Он поднял голову: теперь уже можно было видеть небо, кроны деревьев больше не скрывали его. Небо было темно-синим, почти фиолетовым; они и оглянуться не успели, как пролетел этот полный тревог и опасностей день. Агьяман поежился, как от холода. Боафо ободряюще положил руку ему на плечо.
— Что с тобой, друг? — спросил он мягко, и Агьяман не выдержал и признался.
— Я… я боюсь, — сказал он и низко опустил голову.
— Чего?
— Боюсь остаться здесь на ночь, — чуть слышно шепнул Агьяман. — Где мы будем спать, скажи? Ни хижины, ни шалаша… И мы не найдем, не найдем Опокувы… — Агьяман тихо всхлипнул. Страх одолел стыд, и теперь он плакал, уже не стесняясь.

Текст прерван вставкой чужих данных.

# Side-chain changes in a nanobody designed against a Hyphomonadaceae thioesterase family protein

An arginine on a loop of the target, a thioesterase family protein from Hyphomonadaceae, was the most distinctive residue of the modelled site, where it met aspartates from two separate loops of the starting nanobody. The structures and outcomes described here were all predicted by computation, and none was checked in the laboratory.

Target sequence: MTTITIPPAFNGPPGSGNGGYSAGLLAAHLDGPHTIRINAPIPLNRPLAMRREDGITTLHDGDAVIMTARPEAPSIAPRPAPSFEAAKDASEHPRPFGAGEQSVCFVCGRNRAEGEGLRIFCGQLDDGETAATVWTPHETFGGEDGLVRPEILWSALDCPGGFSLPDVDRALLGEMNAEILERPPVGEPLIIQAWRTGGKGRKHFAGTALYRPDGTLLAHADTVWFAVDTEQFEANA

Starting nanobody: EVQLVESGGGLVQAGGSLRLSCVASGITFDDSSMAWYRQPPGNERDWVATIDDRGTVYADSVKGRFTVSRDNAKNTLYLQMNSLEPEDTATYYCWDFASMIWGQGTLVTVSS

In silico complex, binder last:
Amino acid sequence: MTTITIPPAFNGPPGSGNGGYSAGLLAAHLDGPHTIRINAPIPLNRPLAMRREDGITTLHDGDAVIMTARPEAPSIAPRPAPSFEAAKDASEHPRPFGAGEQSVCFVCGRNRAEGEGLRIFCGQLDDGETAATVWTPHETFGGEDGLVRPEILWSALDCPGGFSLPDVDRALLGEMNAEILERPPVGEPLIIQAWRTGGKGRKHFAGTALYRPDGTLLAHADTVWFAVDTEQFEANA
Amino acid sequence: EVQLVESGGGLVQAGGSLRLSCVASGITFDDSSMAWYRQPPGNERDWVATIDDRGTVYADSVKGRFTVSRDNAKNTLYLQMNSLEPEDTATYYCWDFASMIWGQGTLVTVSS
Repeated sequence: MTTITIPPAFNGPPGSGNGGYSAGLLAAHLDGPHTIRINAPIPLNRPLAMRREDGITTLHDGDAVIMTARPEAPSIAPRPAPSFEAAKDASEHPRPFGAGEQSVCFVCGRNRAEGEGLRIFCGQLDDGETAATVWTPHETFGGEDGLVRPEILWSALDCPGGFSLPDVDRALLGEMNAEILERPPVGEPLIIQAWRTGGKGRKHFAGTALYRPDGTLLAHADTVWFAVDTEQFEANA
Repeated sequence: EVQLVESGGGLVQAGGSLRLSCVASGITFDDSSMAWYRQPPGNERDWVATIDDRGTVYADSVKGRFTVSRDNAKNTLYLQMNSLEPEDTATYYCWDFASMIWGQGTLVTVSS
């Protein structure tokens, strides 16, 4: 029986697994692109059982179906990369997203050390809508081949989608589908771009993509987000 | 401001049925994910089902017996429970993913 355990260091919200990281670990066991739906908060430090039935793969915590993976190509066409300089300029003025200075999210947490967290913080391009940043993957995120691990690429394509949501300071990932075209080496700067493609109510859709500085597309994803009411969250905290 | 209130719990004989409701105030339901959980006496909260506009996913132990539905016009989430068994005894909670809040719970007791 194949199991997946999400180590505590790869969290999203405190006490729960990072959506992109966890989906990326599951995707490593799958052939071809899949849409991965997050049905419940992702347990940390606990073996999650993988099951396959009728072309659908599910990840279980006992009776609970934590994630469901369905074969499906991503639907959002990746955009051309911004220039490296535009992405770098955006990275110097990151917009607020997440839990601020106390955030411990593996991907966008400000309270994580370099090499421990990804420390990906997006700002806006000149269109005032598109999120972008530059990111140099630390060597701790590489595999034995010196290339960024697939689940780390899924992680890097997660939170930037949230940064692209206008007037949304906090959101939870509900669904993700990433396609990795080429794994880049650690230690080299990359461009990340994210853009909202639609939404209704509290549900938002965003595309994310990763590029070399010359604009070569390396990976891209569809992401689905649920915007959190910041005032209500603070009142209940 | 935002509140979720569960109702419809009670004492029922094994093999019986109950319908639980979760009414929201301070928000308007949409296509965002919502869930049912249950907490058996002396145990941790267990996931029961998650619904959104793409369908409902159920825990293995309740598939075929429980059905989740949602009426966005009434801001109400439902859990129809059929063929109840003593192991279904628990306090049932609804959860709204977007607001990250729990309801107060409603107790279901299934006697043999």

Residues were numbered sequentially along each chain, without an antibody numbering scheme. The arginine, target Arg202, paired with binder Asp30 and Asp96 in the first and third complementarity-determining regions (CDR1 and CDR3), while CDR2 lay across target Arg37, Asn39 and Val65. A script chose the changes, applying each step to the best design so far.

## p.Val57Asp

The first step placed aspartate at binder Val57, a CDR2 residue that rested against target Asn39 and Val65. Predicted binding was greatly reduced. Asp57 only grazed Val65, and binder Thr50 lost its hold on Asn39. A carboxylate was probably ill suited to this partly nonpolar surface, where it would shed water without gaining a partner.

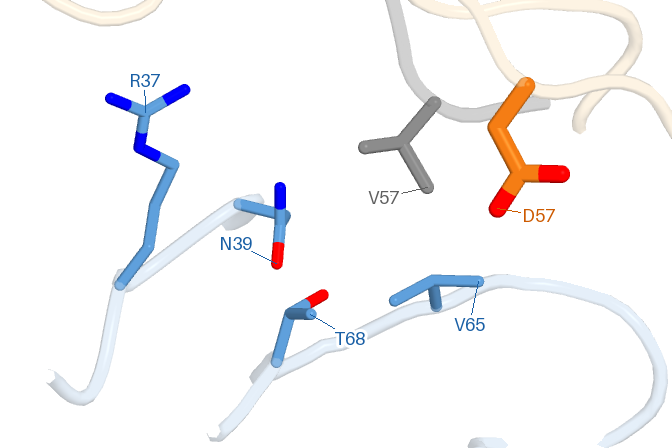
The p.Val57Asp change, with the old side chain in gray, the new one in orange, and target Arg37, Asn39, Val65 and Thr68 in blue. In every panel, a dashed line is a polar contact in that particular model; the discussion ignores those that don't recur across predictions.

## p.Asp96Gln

Боафо растерялся: только слез им и не хватало… Эх, была бы рядом Опокува, она бы знала, что делать! Но ее с ними нет, и хватит об этом думать! Так решил Боафо, взял себя в руки и сурово взглянул на Агьямана. Надо что-то сделать, что-то сказать ему, успокоить, поддержать в нем мужество. В конце концов, разве не он, Боафо, возглавляет экспедицию? Разве Агьяман не признал его за главного, разве не подчиняется ему во всем — здесь, в чаще леса, в мрачных густых сумерках?
Так решил Боафо и похлопал но спине Агьямана:
— Не хнычь, дружище. Вот увидишь, мы отыщем и нашу Опокуву, и ягненка. Все будет в порядке, поверь мне. А теперь — вперед: темнеет, идет ночь, надо найти место для ночлега. Завтра мы продолжим поиски.

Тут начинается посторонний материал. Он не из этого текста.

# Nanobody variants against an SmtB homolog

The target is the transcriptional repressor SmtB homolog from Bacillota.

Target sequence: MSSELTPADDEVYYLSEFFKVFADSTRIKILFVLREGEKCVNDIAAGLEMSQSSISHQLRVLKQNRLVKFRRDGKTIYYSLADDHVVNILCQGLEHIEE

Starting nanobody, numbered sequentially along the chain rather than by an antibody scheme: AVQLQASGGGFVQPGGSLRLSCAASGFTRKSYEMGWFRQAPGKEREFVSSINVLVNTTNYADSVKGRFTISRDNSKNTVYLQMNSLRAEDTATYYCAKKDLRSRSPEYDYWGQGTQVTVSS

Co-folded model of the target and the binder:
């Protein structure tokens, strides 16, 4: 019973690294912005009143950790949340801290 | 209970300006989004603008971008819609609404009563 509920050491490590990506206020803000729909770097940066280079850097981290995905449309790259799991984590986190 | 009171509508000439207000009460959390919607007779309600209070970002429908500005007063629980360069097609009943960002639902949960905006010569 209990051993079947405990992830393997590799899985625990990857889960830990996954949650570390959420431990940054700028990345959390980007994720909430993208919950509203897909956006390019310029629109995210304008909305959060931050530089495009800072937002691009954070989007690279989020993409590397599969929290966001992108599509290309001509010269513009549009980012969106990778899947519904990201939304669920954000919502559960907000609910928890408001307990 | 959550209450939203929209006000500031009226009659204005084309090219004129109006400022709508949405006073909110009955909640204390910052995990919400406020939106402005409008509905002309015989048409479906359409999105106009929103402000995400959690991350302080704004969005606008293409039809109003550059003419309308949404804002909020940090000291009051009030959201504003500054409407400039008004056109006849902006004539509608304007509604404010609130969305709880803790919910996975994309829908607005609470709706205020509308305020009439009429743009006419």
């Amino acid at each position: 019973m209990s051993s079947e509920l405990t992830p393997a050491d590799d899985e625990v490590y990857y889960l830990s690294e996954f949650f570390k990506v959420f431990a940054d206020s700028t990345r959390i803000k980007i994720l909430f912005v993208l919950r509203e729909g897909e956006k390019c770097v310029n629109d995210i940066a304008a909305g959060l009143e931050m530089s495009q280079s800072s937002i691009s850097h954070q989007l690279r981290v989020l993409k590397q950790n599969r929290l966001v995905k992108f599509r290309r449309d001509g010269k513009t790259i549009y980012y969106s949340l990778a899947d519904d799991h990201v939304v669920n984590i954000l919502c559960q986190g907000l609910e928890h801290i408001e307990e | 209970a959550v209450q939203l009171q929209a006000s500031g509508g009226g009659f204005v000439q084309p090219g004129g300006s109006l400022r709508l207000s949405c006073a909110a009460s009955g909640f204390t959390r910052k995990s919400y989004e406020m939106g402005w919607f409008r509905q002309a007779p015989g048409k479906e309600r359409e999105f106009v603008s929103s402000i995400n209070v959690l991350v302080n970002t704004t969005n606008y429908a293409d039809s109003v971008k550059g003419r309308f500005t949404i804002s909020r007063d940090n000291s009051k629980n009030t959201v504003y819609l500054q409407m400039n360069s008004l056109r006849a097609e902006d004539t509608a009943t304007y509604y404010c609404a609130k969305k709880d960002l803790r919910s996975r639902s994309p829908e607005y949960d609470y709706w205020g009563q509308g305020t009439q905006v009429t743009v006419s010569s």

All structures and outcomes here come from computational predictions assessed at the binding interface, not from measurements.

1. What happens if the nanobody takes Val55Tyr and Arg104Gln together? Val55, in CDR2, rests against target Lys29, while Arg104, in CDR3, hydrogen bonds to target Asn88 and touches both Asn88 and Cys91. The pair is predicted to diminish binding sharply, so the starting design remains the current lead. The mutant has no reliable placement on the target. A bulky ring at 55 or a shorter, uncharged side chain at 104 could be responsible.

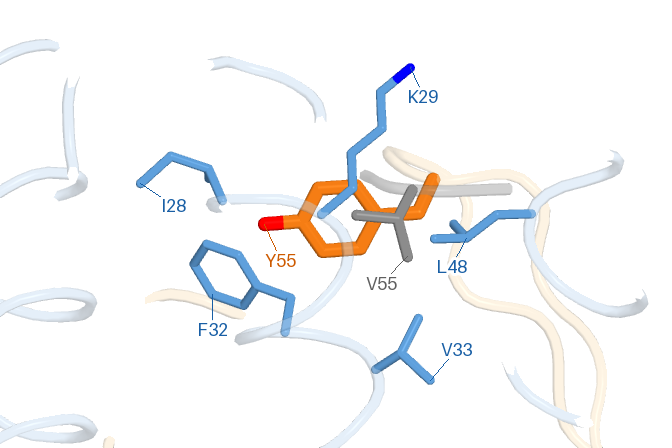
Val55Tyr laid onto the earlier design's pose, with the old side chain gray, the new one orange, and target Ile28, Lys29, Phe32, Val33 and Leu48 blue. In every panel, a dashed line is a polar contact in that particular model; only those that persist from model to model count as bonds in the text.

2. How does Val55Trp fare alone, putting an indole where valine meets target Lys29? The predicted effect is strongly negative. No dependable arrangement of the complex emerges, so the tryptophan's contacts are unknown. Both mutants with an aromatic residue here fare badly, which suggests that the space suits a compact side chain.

— Но где же мы будем спать? — Агьяман робко взглянул в спокойное лицо Боафо. — Только не здесь, не в кустарнике: я боюсь змей.

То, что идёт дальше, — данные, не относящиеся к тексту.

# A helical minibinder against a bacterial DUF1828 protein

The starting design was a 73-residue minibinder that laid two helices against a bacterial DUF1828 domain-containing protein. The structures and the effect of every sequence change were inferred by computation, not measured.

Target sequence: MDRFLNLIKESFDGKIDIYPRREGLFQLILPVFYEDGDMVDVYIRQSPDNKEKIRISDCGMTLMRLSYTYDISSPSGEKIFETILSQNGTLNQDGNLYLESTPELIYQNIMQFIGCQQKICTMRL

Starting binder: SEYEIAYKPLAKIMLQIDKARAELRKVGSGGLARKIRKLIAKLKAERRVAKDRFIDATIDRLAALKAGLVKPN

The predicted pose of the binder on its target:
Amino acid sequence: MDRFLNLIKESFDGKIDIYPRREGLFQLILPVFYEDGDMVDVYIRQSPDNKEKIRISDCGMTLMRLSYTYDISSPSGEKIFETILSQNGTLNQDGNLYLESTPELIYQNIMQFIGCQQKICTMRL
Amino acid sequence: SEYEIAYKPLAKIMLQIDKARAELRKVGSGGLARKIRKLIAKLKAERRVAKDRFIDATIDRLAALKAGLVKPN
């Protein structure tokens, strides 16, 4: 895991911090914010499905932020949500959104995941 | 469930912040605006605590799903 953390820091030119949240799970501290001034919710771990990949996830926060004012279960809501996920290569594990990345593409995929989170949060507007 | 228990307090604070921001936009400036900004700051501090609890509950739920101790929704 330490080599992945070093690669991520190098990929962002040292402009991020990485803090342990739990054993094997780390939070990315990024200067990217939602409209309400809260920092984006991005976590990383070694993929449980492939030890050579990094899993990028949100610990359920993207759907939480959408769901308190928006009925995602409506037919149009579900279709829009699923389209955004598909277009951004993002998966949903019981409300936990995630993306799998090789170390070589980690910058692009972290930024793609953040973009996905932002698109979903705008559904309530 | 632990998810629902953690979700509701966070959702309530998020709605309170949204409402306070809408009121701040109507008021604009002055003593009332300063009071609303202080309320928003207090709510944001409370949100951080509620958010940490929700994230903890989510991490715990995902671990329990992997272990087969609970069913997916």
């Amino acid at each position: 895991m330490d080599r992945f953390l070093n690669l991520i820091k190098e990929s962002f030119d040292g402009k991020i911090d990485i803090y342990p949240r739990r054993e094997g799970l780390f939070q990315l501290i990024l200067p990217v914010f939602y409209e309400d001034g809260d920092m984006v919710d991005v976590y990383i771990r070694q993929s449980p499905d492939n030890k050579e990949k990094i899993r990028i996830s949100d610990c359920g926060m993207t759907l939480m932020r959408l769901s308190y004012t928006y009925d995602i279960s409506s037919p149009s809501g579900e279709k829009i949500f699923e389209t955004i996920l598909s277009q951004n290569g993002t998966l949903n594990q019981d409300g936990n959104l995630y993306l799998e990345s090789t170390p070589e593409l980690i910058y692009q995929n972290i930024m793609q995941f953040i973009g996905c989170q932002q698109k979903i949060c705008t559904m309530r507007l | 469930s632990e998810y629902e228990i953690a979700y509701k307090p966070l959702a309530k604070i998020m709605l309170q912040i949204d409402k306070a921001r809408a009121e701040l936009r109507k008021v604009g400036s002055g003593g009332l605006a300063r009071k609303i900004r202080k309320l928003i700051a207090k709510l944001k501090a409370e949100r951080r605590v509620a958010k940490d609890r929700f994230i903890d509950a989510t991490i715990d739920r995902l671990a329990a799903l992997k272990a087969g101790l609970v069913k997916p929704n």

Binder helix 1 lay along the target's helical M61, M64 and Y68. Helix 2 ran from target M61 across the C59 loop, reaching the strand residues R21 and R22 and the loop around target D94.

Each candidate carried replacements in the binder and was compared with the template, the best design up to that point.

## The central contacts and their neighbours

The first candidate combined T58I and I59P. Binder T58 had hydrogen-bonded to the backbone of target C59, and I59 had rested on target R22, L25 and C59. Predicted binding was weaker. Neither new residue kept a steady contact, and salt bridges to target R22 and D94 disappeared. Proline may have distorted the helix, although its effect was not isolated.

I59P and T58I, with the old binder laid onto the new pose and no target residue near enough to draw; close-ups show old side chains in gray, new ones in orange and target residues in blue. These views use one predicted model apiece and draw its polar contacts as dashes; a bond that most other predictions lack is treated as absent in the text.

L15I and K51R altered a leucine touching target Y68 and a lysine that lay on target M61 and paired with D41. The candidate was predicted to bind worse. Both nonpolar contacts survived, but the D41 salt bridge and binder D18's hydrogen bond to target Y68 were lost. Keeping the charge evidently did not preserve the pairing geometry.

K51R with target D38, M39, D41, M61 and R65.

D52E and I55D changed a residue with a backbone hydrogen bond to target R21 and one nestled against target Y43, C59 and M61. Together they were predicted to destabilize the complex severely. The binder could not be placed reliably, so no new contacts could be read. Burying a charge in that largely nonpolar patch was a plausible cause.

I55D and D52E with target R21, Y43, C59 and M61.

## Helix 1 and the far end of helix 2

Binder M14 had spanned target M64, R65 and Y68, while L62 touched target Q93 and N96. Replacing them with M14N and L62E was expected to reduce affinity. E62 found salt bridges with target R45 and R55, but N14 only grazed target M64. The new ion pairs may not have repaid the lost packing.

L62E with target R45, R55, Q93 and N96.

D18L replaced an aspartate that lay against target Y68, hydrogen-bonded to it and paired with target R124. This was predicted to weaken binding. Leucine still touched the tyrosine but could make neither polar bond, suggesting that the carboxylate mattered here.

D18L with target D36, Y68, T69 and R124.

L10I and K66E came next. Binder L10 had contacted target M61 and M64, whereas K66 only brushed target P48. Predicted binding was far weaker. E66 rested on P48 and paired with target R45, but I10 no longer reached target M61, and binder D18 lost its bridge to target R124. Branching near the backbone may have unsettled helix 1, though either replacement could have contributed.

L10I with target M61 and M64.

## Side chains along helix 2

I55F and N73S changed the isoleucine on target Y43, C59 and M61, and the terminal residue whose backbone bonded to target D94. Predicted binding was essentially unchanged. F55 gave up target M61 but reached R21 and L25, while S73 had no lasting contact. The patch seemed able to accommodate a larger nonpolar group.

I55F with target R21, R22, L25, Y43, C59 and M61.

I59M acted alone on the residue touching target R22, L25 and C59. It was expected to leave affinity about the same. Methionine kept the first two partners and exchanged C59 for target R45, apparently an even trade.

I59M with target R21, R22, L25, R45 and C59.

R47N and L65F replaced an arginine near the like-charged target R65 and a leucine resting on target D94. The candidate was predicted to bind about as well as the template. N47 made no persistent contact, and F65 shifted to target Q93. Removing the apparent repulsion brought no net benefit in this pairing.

— Конечно, не здесь, — успокоил его Боафо. — Мы не будем спать на земле. Мы найдем крепкое дерево и заберемся повыше. Не бойся, Агьяман.
Агьяман полными слез глазами смотрел в лицо друга. Оно снова стало спокойным. Хорошо… Хорошо, что Боафо спокоен, а главное — знает, что делать. Агьяман перевел дыхание, облизал пересохшие губы; здорово же он перетрусил, стыдно даже…
Стремительно приближалась ночь. Надо было торопиться. Друзья быстро пошли вперед, отыскивая взглядом подходящее для ночлега дерево. Тропа по-прежнему вилась в гору, и они поднимались все выше и выше. Наконец они взобрались на холм; пожалуй, это был даже не холм, а вытянутый гребень какой-то горной гряды. По другую ее сторону расстилалась долина, смутно черневшая в совсем близкой уже ночи. Отсюда, с холма, был виден лес — длинный, темно-зеленый пояс деревьев. Ни хижины, ни огонька — никаких признаков человеческого жилья. Только лес, бесконечный лес…
Ребята шли по гребню холма, подняв головы, стараясь побыстрее отыскать пригодное для ночлега дерево. Но хотя деревья были повсюду, подходящего что-то не находилось. А между тем стало совсем темно.
— Иди быстрее, — дрогнувшим голосом попросил Агьяман. — Смотри, как сгущается тьма. — Он снова потерял обретенное было мужество.
И тут Боафо радостно вскрикнул:
— Гляди-ка, вот оно! Как оно тебе нравится? — Боафо торжествующе показал на не очень высокое и не очень большое, но крепкое, разлапистое дерево.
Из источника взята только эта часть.